In the entries below, find the lines with the word "acid" and copy them.

---------------

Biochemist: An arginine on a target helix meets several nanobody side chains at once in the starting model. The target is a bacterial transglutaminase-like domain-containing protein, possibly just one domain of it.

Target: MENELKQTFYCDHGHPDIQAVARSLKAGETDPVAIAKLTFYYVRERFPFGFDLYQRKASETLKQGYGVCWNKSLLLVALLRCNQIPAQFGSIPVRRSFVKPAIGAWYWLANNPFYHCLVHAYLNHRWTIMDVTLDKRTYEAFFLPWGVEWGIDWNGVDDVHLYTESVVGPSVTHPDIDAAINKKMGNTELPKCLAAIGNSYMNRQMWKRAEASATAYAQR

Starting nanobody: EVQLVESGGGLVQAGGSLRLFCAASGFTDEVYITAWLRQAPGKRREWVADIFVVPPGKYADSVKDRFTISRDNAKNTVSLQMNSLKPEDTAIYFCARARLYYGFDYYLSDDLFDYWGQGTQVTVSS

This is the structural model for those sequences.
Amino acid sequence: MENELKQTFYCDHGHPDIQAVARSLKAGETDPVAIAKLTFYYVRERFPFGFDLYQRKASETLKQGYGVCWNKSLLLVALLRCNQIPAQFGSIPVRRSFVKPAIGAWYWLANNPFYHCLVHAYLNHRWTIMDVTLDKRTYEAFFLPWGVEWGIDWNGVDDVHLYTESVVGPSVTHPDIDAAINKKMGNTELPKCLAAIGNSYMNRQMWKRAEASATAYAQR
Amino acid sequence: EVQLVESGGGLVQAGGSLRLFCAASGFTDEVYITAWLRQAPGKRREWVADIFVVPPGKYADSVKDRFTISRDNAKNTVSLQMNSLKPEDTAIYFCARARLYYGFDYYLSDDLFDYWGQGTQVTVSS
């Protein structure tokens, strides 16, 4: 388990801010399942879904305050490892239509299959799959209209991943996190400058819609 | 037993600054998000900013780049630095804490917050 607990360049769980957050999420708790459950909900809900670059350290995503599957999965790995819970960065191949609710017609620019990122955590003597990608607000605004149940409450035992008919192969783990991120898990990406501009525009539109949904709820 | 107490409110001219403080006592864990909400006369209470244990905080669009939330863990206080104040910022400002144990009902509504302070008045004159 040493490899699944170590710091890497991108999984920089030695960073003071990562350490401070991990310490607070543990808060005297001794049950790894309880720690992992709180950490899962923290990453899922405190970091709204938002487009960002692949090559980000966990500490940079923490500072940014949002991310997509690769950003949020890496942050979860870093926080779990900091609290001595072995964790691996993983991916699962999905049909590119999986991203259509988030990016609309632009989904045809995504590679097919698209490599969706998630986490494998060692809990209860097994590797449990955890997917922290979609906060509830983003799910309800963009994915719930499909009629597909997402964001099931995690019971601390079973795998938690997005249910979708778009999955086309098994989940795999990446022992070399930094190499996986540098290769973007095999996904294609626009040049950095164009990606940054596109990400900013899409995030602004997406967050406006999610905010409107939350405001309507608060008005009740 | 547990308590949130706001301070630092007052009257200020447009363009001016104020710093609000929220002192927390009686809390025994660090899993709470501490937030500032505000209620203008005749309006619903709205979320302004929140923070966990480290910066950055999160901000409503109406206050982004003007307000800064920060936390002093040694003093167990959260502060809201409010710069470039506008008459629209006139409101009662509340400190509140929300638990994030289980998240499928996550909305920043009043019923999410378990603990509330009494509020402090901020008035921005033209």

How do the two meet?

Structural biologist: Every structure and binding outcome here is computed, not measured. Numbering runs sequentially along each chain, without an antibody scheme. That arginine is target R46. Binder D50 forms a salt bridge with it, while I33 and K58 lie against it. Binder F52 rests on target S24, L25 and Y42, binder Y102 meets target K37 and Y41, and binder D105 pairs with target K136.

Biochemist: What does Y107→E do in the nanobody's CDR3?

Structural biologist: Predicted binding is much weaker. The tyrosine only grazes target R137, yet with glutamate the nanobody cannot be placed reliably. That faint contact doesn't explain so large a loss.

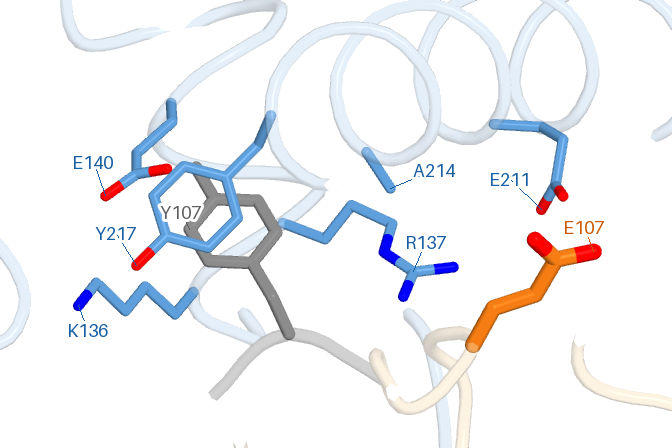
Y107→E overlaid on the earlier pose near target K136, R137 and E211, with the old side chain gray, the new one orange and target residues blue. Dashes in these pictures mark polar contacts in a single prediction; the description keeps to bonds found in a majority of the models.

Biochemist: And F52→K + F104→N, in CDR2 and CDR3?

---------------

SOLVED EXERCISE
Amino acid sequence: MENELKQTFYCDHGHPDIQAVARSLKAGETDPVAIAKLTFYYVRERFPFGFDLYQRKASETLKQGYGVCWNKSLLLVALLRCNQIPAQFGSIPVRRSFVKPAIGAWYWLANNPFYHCLVHAYLNHRWTIMDVTLDKRTYEAFFLPWGVEWGIDWNGVDDVHLYTESVVGPSVTHPDIDAAINKKMGNTELPKCLAAIGNSYMNRQMWKRAEASATAYAQR
Amino acid sequence: EVQLVESGGGLVQAGGSLRLFCAASGFTDEVYITAWLRQAPGKRREWVADIFVVPPGKYADSVKDRFTISRDNAKNTVSLQMNSLKPEDTAIYFCARARLYYGFDYYLSDDLFDYWGQGTQVTVSS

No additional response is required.